比如,你看到某公园门口有如下禁止令:“本公园禁止抽烟”,“禁止在公园里生火”——云云。你一看就明白这些规定的意义了。然后,你的眼睛又在公告牌上突然捕捉到这样的句子:“禁止在草地上走路的时候踩死蚂蚁”——你肯定会觉得这一条写得非常奇怪:蚂蚁这么小,人在走路时怎么能够避免踩死蚂蚁呢?再看下一句,你就更觉得无法接受了:“禁止在呼吸的时候杀死微生物”。
为什么刚才所提到的有些条款我们觉得可以接受,有些条款我们却觉得根本就没办法执行?就是因为不同的条款和我们身体的关系是不一样的。比如“防止失火”“不要破坏公物”,这指的是在我们身体尺度内能够做到的事,“避免杀死蚂蚁与微生物”就不行了,因为这是在我们的宏观身体尺度内无法做到的事情。
这也就是说,规则的可行性和不可行性,实际上就是一个身体与规则之间的互动问题——人类的身体可执行之,命令才是有意义的;而身体如果没有办法按照规则的要求去运作,命令也就变得没有意义了。至于前面所说的“认知图式”,就可以被视为从规则的字面意思到具体的身体执行活动的中介性存在物(其作用类似电器说明书上的卡通示意图)。
这个道理貌似粗浅,却经常被人遗忘。比如,在第一次世界大战的索姆河战役中,英军之所以惨败,就是因为那些愚蠢的参谋在纸面上制订作战计划时,往往高估了人体的承受度,让那些满身装备的士兵去执行那些人体所无法完成的任务。结果,无数步履蹒跚的英军士兵,悲惨地成了德军机枪枪口下的冤魂。真是“一将无能,累死三军”。
抛开这些军国大事不谈,日常生活中的很多小事,也能够用到认知语言学的道理。我现在就来举一个哲学家康德的例子。

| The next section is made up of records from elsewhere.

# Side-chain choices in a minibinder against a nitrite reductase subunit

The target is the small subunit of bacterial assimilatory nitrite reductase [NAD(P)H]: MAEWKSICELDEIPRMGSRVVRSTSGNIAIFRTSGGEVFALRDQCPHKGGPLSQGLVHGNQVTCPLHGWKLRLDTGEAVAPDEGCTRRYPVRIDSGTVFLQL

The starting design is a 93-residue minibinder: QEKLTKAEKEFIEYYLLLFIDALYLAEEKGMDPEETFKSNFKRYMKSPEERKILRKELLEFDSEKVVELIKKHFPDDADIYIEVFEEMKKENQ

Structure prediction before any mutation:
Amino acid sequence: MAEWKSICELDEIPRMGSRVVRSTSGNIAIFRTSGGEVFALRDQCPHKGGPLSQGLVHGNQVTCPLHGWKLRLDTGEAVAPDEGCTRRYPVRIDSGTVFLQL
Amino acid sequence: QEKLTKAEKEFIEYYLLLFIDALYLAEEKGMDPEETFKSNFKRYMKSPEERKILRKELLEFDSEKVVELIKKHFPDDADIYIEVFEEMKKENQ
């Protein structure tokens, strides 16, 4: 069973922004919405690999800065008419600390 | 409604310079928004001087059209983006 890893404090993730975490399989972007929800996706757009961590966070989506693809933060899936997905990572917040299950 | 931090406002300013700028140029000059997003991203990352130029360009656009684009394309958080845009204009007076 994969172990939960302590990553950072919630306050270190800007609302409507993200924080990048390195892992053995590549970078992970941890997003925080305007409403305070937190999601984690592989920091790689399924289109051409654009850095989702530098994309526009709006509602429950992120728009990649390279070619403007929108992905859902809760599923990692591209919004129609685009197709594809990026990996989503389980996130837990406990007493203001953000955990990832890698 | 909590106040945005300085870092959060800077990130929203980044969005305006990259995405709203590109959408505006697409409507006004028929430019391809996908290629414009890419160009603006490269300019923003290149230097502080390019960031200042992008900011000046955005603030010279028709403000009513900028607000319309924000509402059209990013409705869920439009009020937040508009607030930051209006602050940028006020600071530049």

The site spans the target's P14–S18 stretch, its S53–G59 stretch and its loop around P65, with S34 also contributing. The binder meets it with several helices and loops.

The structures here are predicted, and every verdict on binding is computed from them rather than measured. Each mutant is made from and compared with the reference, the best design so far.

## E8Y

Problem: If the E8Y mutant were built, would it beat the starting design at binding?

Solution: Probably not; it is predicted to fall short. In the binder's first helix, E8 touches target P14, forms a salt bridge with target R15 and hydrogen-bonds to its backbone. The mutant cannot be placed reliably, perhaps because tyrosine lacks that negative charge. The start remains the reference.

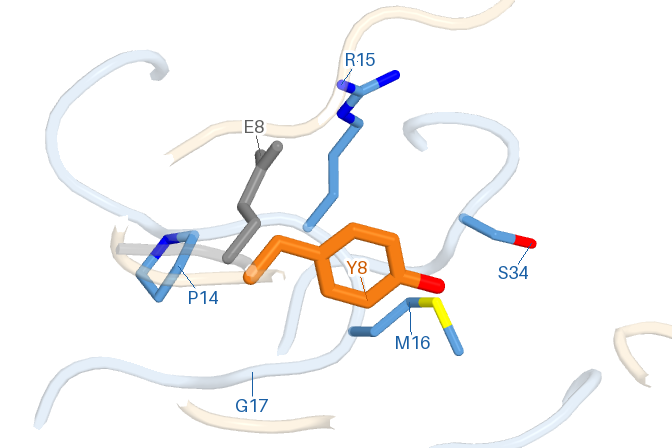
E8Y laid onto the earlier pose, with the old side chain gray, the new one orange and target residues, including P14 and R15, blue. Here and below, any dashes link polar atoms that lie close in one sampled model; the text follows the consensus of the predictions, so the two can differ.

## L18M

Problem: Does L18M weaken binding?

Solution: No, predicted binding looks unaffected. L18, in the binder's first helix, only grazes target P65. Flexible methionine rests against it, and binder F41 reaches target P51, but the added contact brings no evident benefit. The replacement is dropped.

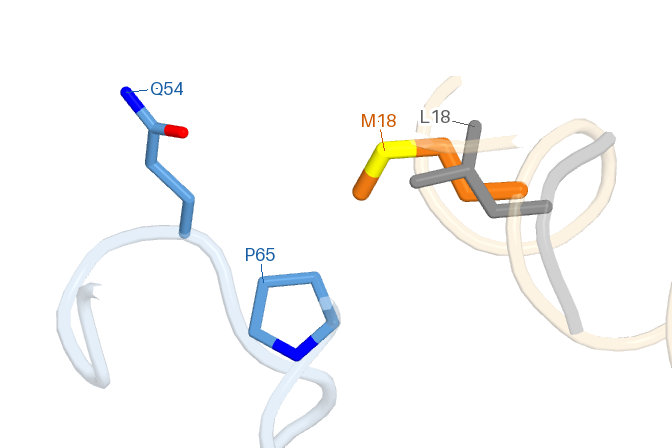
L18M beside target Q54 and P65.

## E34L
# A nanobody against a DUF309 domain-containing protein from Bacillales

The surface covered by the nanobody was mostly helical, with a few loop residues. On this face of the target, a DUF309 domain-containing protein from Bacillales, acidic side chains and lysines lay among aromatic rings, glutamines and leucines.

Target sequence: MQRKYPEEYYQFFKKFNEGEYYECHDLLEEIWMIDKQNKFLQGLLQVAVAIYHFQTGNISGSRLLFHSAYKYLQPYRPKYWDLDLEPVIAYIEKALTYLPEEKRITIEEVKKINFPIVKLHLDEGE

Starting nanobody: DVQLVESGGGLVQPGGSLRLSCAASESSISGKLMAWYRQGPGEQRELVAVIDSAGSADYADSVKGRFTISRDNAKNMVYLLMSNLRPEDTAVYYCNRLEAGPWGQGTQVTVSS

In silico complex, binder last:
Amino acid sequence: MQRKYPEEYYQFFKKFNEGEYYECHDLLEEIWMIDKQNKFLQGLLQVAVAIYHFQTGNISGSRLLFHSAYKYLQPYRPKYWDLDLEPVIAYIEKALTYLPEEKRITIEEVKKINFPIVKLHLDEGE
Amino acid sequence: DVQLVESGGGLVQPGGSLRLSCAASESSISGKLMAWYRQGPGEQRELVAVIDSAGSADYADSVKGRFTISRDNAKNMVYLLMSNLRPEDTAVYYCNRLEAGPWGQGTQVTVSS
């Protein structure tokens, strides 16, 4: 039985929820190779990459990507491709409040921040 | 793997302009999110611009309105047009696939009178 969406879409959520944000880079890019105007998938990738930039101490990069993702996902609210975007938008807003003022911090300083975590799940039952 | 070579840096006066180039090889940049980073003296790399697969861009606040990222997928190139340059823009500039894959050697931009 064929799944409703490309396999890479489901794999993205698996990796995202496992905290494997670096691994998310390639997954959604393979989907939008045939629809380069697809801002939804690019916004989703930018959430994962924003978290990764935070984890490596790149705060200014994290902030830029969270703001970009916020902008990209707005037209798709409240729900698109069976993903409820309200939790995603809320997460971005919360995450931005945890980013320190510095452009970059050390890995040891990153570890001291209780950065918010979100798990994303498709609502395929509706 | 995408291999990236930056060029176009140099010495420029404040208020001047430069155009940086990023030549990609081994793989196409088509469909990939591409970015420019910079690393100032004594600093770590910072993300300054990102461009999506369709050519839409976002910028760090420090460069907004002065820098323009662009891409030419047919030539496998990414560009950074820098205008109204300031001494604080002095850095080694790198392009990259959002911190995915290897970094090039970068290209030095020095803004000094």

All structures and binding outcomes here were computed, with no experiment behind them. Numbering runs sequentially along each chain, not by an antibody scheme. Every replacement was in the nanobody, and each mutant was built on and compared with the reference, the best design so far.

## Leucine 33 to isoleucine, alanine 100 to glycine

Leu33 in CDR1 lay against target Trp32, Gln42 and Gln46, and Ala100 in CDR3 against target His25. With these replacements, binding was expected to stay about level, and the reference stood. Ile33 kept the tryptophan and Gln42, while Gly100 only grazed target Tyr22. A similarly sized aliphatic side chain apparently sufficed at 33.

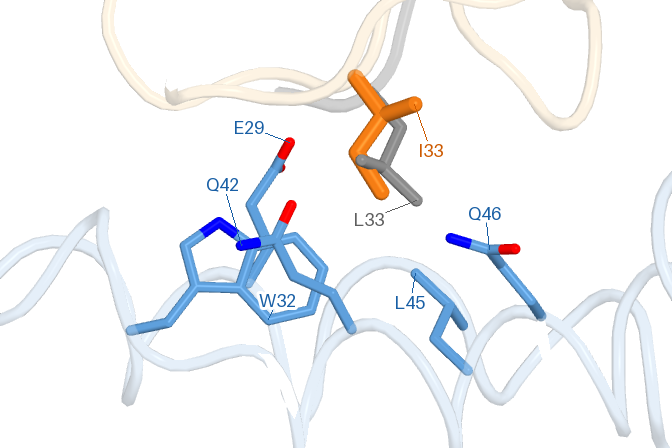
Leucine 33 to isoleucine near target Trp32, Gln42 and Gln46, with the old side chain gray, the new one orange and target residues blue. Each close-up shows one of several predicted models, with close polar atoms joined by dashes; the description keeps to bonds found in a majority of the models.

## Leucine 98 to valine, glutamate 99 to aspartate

康德在柯尼斯堡做学问的时候,很喜欢从他家里的阳台处往外眺望远方的一座教堂的尖顶。这个教堂有可能就构成了他进行哲学思维的某种背景性的信息,并与他的哲学思维所依赖的那些认知图式发生了微妙的互动。这也就是说,他只有看到那尖顶,才能够进行正常的哲学思维。
不过,好景不长。康德的邻居家在自己的院子里种了一棵树,这树越长越高,终于遮住了康德的视线,使得他没法看到那教堂了。康就和那个邻居进行了谈判,请他把这棵树挪挪位置或者砍了,他可以赔钱。然而,邻居坚决不同意。结果康德就做了一件让人震惊的事——他把房子给卖了,移居到别的地方去了,而目的就仅仅是为了看到那个教堂的顶。

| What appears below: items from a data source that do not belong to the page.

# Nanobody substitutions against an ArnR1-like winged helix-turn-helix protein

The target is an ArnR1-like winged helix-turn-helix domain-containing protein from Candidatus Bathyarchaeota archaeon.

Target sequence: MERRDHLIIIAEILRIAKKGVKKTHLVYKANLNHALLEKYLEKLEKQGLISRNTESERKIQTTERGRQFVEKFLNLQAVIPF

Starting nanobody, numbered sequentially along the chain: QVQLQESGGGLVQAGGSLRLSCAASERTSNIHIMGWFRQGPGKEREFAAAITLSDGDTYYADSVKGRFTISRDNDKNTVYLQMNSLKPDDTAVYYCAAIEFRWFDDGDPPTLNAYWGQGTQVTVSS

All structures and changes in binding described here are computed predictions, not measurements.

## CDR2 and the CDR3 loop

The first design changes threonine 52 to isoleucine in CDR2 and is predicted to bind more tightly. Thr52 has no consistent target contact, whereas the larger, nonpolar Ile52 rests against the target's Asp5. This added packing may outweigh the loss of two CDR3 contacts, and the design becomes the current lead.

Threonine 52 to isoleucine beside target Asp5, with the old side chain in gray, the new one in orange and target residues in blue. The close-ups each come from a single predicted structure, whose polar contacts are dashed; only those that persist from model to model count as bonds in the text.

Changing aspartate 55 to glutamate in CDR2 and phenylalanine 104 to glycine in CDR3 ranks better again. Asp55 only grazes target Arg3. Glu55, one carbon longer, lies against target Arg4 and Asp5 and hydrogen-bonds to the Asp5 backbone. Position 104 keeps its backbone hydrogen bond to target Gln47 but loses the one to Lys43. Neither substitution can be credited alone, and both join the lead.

这个传说流传很广,不论真假,它都说明了一个问题:你看到的世界图景所呈现给你的样子,很可能是与你的概念结构相辅相成;如果你所看到的这个世界本身的样态发生了一些变化,你就很难让自己的概念结构和你所获得的经验和平相处了,两者之间就可能会发生一种让你很不舒服的斗争。总而言之,认知语言学告诉我们:身体感受很重要,我们的概念意义是植根于身体感受的。

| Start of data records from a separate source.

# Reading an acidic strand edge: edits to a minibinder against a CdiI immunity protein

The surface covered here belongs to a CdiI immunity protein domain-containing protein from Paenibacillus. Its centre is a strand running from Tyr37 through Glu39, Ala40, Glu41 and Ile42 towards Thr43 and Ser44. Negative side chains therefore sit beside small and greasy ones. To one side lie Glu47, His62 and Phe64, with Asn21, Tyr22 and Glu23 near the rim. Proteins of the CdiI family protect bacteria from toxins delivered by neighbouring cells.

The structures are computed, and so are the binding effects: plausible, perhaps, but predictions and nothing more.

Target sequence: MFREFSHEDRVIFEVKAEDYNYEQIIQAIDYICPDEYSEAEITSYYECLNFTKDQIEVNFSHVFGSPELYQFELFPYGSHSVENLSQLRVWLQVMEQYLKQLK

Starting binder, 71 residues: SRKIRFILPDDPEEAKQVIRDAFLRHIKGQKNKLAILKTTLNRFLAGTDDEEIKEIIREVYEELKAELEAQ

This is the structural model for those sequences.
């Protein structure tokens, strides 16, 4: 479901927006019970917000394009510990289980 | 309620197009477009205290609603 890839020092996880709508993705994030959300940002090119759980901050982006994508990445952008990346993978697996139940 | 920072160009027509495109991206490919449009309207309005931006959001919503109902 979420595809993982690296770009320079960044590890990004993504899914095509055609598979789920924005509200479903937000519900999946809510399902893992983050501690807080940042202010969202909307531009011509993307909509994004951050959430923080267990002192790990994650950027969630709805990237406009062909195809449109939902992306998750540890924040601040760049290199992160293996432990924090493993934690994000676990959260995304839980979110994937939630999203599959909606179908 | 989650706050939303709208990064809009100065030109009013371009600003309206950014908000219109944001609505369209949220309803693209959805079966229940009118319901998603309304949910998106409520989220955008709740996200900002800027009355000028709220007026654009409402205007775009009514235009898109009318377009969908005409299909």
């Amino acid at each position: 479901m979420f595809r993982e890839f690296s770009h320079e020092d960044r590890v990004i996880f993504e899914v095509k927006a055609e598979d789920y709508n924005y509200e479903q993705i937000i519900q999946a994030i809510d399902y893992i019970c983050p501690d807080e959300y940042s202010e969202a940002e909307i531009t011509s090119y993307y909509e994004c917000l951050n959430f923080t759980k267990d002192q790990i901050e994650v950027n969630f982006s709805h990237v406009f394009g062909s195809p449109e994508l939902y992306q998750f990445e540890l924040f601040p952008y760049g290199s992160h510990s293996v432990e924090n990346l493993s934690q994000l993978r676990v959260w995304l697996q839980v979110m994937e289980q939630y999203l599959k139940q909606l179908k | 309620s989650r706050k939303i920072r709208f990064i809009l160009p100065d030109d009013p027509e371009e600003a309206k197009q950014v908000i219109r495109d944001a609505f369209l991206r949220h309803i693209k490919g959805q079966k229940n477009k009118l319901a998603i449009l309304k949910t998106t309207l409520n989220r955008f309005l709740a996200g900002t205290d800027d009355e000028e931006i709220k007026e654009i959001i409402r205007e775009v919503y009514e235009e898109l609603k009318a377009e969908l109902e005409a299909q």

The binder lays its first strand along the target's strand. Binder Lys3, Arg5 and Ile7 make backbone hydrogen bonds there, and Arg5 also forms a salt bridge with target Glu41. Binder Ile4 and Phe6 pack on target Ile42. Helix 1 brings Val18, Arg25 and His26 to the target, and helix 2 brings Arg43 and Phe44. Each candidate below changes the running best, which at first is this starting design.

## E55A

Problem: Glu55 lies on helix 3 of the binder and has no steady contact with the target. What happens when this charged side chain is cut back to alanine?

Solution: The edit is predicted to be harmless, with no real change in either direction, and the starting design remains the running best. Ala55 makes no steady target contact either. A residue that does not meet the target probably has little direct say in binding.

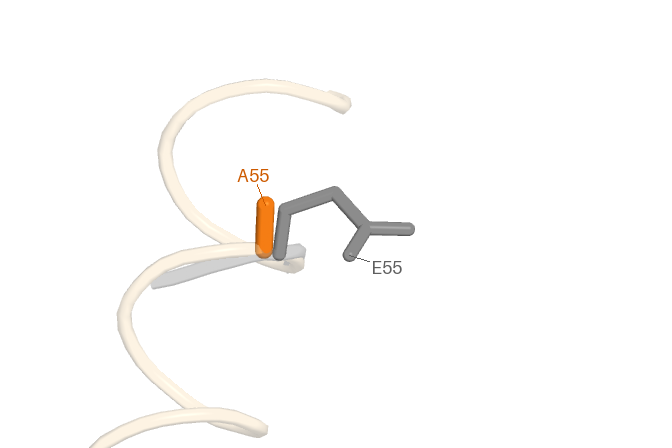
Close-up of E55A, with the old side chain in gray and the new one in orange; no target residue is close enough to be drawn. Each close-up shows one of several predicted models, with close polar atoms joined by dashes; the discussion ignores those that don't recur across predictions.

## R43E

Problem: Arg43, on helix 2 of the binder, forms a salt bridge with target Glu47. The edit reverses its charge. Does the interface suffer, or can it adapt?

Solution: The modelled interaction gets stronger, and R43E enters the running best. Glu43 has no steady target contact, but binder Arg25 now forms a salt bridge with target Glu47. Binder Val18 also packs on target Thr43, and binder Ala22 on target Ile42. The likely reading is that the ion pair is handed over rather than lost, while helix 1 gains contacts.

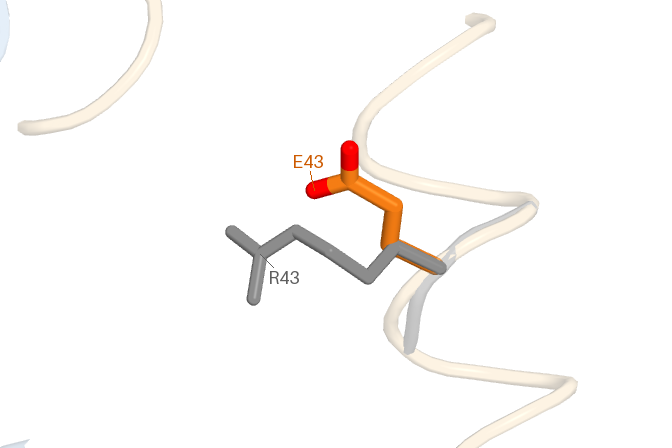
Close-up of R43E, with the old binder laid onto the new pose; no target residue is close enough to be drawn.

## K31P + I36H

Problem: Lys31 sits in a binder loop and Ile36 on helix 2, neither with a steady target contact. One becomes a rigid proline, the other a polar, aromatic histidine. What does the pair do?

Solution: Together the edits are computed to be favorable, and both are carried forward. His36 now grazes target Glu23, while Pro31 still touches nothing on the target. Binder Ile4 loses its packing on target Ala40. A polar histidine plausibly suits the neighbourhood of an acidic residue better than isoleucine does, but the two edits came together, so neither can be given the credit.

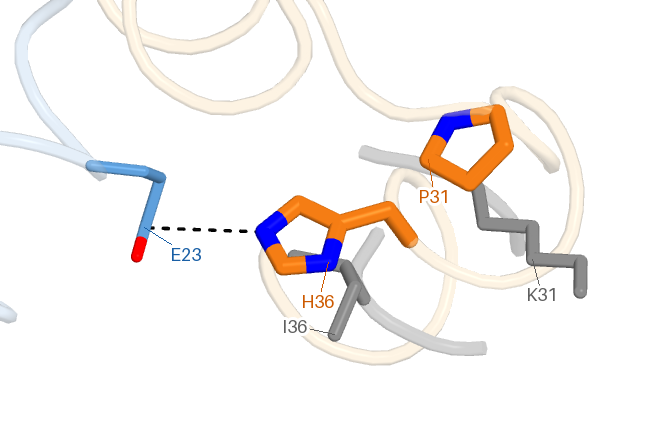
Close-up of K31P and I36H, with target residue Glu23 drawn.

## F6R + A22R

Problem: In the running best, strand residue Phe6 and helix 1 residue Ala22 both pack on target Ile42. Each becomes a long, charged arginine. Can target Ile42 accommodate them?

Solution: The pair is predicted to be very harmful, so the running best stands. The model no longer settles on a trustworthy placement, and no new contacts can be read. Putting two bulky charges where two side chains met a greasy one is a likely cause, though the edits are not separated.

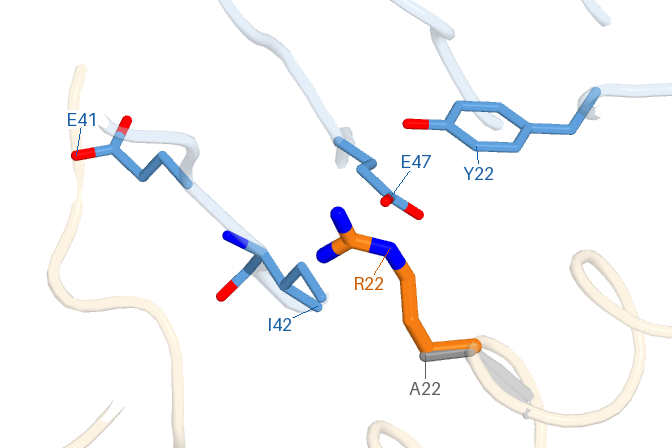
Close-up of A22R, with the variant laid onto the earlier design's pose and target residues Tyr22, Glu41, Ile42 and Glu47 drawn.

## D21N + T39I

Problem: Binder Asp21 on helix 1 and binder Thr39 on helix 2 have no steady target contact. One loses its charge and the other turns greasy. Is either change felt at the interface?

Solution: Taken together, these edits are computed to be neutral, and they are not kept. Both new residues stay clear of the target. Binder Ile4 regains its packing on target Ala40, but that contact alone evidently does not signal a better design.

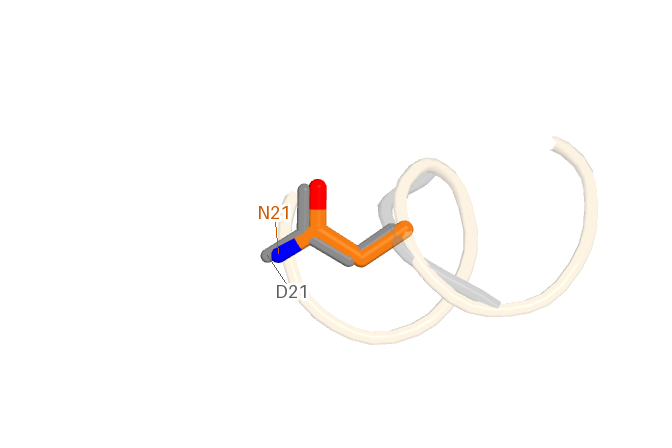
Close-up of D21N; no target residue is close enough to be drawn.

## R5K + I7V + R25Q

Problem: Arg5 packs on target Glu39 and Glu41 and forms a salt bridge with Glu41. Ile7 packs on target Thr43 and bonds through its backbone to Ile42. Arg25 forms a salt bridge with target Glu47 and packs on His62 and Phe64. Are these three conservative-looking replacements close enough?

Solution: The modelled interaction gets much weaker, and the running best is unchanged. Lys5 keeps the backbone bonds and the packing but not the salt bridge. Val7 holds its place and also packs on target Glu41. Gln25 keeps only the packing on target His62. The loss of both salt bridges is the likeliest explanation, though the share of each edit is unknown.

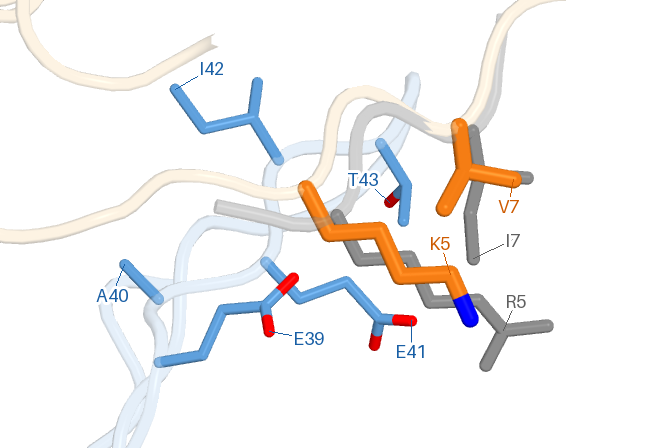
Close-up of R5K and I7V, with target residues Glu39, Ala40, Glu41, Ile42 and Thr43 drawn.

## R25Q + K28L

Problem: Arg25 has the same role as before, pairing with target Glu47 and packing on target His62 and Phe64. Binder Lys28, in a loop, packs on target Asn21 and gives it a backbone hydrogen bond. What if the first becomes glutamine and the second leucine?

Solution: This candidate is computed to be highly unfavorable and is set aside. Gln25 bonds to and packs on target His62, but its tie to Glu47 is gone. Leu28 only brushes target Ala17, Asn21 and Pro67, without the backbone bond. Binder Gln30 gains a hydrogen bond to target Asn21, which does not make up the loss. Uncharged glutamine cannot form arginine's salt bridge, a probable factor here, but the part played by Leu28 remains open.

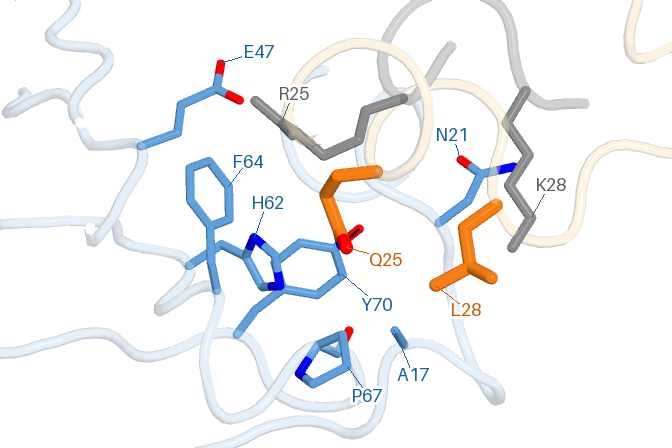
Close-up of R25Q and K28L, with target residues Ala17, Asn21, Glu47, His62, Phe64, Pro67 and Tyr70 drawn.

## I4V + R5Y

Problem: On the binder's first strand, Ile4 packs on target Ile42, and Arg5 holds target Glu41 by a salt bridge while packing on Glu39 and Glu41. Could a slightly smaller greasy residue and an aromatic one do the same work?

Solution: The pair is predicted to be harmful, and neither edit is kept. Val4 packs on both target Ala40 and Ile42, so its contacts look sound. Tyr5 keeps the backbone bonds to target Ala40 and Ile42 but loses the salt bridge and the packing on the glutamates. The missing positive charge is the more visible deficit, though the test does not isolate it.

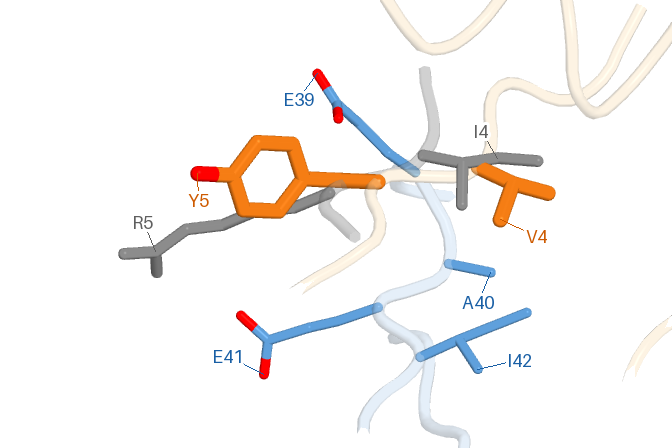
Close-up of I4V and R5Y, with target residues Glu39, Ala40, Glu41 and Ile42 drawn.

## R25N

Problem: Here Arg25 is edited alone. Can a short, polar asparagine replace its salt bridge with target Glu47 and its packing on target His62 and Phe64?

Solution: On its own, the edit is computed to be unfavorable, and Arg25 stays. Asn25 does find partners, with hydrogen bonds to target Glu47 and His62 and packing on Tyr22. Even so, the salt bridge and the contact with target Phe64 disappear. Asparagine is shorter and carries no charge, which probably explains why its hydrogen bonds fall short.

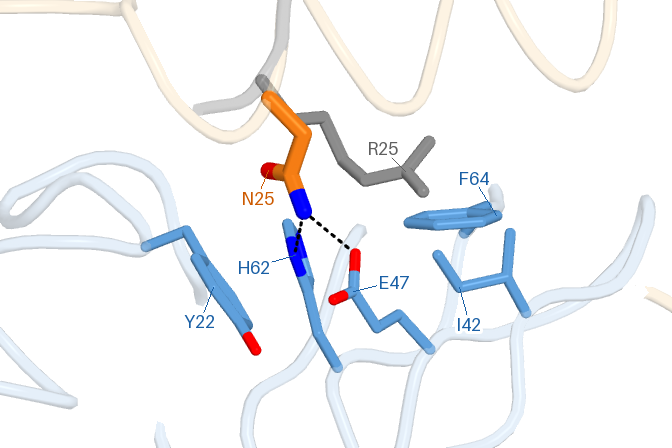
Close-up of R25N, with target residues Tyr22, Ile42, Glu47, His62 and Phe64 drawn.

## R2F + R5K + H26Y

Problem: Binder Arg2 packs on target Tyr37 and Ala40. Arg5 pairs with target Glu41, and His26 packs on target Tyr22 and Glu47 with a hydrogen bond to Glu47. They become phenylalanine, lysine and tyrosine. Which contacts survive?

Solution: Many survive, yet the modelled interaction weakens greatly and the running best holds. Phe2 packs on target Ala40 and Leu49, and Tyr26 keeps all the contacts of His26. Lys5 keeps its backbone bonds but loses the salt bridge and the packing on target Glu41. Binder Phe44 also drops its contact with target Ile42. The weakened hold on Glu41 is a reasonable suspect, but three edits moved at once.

当然,如果你不是生活在类似柯尼斯堡这样的小城市,而是生活在类似北京、上海、深圳这样的大城市的话,我是不建议你仅仅因为门口少了一棵树就立即去搬家的,因为搬家的成本实在是太高了。不过,土豪朋友请随意——因为对于土豪来说,“100万元”的认知图式或许就相当于白领朋友的脑袋里关于“1000元”的认知图式。